Still, Toyota's passenger cars declined 11.5 percent for the month, reflecting the general industry trend. Sales of crossovers, pickups and SUVs rose 17.4 percent.
HONDA
The Japanese automaker's passenger cars continued to display resiliency despite the segment's struggles. Passenger car sales rose 1.9 percent, while sales of crossovers, SUVs and pickups fell 4.2 percent.
The company's namesake Honda brand was down 1.7 percent, while the Acura luxury brand was up 3.7 percent.
NISSAN
The Japanese automaker's crossovers, SUVs and pickup trucks recorded a 5.3 percent increase, but sales of passenger cars declined 11.2 percent
The company's namesake brand fell 4.1 percent, while the luxury Infiniti lineup increased 9 percent.
VOLKSWAGEN GROUP
The German automaker's namesake Volkswagen brand posted a 5.8 percent sales decline for the month. Its Audi luxury brand was up 2.5 percent. Porsche sales rose 0.6 percent.
Analysts with LMC Automotive, Kelley Blue Book and Edmunds.com predicted a sales decline of between 1.2 percent and 6.2 percent for automakers.
SUBARU
The Japanese automaker's hot streak continued as its sales surged despite the industry's downturn. Subaru's top seller was the Outback, which rose 19.6 percent to 17,581 units.
HYUNDAI-KIA
Korean automaker Hyundai's sales plummeted 27.9 percent as the company continued to reduce its previously heavy reliance on fleet sales.

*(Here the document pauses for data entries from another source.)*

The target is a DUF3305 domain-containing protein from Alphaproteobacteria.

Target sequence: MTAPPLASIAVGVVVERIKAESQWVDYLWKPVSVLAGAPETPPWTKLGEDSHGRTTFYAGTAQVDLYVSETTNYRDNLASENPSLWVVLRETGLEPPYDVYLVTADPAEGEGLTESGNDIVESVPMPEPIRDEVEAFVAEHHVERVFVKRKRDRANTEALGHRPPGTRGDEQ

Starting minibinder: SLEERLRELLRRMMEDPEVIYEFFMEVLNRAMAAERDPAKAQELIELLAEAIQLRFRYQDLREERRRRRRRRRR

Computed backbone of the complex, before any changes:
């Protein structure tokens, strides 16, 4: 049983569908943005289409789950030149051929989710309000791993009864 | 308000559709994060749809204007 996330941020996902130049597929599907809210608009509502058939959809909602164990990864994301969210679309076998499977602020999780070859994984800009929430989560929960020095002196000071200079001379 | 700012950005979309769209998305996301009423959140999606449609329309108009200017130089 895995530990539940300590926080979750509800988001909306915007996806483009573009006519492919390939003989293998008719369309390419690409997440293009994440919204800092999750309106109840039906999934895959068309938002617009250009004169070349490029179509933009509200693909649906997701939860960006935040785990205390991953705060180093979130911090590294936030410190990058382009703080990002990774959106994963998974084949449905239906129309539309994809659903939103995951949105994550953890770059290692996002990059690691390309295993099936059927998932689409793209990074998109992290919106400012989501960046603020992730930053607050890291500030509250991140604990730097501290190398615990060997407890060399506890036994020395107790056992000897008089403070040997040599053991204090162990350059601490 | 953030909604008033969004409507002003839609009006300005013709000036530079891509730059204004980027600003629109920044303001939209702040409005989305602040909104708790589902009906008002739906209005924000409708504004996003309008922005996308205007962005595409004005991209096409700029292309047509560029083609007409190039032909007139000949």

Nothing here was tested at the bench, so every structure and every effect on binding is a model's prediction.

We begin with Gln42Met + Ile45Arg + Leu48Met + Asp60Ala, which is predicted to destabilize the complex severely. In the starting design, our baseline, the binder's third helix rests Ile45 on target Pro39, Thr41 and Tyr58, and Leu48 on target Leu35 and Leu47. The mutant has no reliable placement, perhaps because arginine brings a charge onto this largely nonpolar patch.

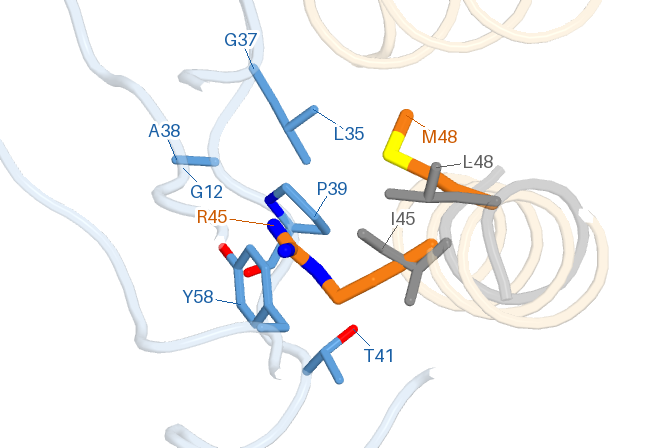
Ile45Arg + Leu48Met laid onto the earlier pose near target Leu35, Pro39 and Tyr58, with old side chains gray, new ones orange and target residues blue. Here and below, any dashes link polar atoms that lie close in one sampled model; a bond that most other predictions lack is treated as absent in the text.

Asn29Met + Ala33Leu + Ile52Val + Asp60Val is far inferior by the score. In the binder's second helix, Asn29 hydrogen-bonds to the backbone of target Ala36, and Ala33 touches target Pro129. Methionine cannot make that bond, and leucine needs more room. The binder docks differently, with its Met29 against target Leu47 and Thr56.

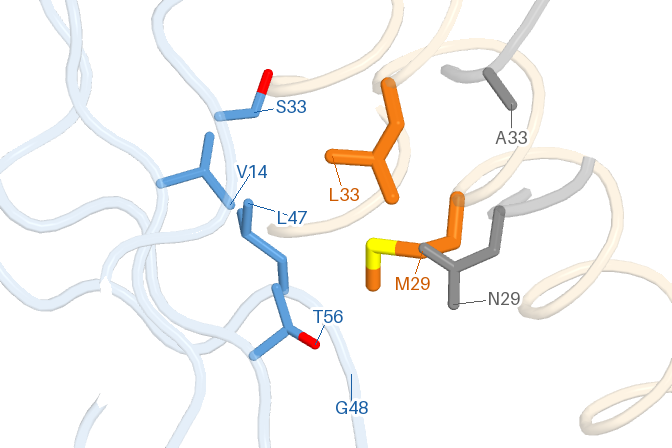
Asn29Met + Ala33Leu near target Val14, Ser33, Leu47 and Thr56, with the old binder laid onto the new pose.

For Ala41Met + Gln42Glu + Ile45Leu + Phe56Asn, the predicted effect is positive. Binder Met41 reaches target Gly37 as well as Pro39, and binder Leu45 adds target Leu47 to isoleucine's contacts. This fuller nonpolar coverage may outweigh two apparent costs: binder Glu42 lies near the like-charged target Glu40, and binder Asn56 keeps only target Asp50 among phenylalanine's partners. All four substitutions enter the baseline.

Sister brand Kia's sales fell 5.9 percent for the month.
"July is historically a strong month, but with disappointing sales and inventories still building, something needs to give," Jessica Caldwell, Edmunds executive director of industry analysis, said in news release. "A lot is riding on late-summer sales events to help move vehicles before 2018 models start arriving at dealer lots.

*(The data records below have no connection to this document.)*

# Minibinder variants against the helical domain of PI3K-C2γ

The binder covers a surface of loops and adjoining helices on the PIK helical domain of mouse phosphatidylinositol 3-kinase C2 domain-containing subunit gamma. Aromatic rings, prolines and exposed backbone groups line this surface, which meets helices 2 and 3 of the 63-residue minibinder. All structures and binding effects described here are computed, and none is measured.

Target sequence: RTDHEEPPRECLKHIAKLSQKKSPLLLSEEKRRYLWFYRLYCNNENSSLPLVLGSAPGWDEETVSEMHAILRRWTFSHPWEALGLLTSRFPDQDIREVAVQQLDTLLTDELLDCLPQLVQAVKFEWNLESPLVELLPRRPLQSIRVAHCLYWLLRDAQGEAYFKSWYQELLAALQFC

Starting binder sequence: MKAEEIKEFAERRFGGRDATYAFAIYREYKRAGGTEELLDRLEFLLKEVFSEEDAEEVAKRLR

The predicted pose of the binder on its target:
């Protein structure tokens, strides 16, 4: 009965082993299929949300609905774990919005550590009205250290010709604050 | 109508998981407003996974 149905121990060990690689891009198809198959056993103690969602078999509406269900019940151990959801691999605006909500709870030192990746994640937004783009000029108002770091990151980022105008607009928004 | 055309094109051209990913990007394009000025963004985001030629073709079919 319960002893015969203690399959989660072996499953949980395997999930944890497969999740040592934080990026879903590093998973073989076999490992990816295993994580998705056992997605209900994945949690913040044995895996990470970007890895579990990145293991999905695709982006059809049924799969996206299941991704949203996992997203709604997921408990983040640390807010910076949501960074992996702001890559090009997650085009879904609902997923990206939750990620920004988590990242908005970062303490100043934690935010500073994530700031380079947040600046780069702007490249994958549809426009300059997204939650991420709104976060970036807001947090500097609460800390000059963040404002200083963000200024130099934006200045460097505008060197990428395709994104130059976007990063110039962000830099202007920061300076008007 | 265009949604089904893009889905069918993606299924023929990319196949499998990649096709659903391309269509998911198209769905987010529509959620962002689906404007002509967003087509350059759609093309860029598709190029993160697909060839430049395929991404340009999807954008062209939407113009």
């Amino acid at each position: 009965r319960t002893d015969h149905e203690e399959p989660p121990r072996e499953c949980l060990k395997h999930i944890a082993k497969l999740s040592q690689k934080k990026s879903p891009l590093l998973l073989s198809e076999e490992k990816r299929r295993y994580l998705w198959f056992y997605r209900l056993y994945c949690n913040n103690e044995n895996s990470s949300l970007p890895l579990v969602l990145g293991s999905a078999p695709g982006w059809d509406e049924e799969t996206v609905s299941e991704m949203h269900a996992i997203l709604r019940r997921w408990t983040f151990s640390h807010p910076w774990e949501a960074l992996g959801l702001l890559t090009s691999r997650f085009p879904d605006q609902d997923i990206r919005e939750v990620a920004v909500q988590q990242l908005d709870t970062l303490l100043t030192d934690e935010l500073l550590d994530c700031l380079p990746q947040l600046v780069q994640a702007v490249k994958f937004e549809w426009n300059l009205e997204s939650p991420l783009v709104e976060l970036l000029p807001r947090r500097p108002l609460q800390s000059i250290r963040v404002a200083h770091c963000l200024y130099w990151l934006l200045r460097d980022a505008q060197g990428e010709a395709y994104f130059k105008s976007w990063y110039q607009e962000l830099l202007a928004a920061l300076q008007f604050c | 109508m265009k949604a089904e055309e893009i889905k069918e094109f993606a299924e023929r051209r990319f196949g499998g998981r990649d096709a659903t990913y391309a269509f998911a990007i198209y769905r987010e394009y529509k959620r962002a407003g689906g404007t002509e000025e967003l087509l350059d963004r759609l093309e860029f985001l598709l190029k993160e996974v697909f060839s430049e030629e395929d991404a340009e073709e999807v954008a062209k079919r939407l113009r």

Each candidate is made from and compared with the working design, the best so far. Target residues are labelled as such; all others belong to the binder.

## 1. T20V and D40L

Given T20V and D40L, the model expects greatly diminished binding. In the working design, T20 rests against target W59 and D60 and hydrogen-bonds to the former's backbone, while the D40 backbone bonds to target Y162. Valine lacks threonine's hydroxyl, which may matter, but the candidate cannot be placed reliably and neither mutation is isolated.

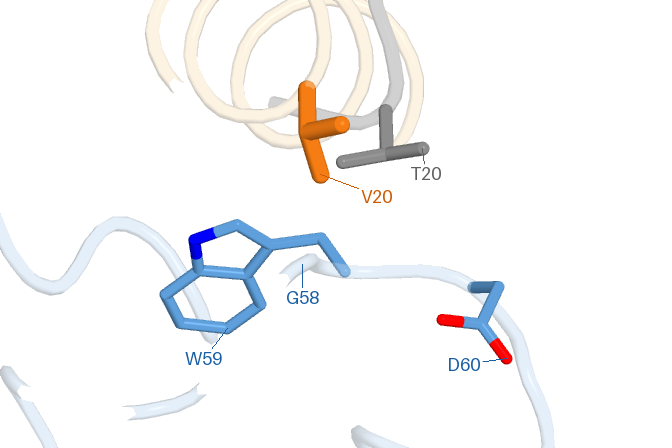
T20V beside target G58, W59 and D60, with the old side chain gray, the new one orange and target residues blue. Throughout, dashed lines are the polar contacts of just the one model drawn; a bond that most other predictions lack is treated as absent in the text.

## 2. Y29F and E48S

Caldwell noted that "consumers may be waiting for automakers to loosen the purse strings on incentives to get them to pull the trigger on making a purchase."

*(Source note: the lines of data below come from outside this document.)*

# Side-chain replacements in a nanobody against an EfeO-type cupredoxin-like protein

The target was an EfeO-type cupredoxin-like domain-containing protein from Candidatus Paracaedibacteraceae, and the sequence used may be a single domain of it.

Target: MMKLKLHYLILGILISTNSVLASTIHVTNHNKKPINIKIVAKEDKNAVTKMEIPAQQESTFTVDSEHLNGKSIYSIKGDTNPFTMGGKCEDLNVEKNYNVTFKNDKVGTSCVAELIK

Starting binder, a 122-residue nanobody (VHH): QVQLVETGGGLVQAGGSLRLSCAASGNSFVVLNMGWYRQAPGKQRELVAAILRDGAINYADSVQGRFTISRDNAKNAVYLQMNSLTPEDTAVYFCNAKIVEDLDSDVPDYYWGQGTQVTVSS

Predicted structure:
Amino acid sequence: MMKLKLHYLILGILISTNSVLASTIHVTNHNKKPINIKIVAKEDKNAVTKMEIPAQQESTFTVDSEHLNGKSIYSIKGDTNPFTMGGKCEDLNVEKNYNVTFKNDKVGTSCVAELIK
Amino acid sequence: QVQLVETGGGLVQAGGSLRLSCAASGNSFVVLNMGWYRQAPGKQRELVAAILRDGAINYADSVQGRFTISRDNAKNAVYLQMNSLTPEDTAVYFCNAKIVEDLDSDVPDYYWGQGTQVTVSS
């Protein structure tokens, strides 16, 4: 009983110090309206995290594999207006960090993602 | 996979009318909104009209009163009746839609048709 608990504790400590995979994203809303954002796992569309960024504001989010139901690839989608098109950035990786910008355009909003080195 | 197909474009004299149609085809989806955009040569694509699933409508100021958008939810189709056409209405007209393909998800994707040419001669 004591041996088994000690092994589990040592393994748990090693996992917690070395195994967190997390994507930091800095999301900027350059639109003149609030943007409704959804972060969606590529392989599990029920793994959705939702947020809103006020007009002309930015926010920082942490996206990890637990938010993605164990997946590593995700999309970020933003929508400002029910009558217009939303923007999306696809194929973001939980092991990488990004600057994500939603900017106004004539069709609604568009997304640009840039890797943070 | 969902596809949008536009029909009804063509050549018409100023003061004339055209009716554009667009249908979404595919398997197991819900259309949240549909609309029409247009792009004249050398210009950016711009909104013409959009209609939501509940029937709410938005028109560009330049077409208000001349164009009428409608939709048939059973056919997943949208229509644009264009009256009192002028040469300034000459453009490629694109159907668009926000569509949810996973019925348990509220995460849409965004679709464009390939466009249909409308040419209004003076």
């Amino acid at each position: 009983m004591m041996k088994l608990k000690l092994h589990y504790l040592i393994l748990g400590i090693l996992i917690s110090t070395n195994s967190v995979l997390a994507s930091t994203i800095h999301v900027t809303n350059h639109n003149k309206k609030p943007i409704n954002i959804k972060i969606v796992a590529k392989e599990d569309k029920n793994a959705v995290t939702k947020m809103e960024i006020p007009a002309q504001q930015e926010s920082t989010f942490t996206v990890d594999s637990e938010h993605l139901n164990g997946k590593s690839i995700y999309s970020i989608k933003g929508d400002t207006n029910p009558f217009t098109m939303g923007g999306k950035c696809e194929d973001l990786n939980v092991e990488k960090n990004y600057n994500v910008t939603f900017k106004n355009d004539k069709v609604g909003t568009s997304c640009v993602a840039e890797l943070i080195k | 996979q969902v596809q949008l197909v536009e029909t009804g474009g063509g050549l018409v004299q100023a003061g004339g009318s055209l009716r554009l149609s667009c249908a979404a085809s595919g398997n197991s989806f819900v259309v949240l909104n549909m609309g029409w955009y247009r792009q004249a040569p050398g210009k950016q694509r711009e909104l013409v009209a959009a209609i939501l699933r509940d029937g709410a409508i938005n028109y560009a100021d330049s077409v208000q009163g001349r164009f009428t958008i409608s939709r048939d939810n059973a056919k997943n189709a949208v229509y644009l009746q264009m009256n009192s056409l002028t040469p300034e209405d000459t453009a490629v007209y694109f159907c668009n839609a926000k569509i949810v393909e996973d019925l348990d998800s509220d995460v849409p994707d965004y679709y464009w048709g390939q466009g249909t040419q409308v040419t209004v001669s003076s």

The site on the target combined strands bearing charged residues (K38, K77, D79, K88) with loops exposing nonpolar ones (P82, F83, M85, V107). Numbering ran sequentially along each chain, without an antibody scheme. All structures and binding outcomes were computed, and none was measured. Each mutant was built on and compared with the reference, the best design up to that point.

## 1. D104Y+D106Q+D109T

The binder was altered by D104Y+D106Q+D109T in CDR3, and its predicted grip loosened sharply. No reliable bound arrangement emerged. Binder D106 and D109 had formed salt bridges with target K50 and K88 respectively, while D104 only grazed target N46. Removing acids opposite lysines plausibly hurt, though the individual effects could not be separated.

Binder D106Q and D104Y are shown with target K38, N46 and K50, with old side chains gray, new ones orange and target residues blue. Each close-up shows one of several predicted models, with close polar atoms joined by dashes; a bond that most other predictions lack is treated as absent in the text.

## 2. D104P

Vehicles were also sitting longer on dealership lots, 72 days in inventory, which is the highest level since 2009, according to J.D. Power.
"The second half of the year will continue to present challenges to manufacturers as they navigate a hyper competitive and dynamic marketplace, while working to find the optimal mix of production cuts and discounting necessary to align supply, demand and inventory levels," Thomas King, vice president of PIN OEM operations, media and marketing at J.D. Power, said in a news release.
Despite the lower numbers, Tim Fleming, an analyst for Kelley Blue Book, predicted a bright spot later this summer.
"We're in the midst of the steady summer sales months when new vehicles tend to stay relatively consistent after peaking during the Memorial Day weekend in May. Kelley Blue Book expects to see sales start to jump back up again in August and September thanks to model-year closeouts and the Labor Day holiday," Fleming said in a news release.
Alec Gutierrez, senior analyst for Kelley Blue Book, said that even though sales were down a bit more than expected, analysts are maintaining a seasonally adjusted annual rate forecast of 17.1 million units.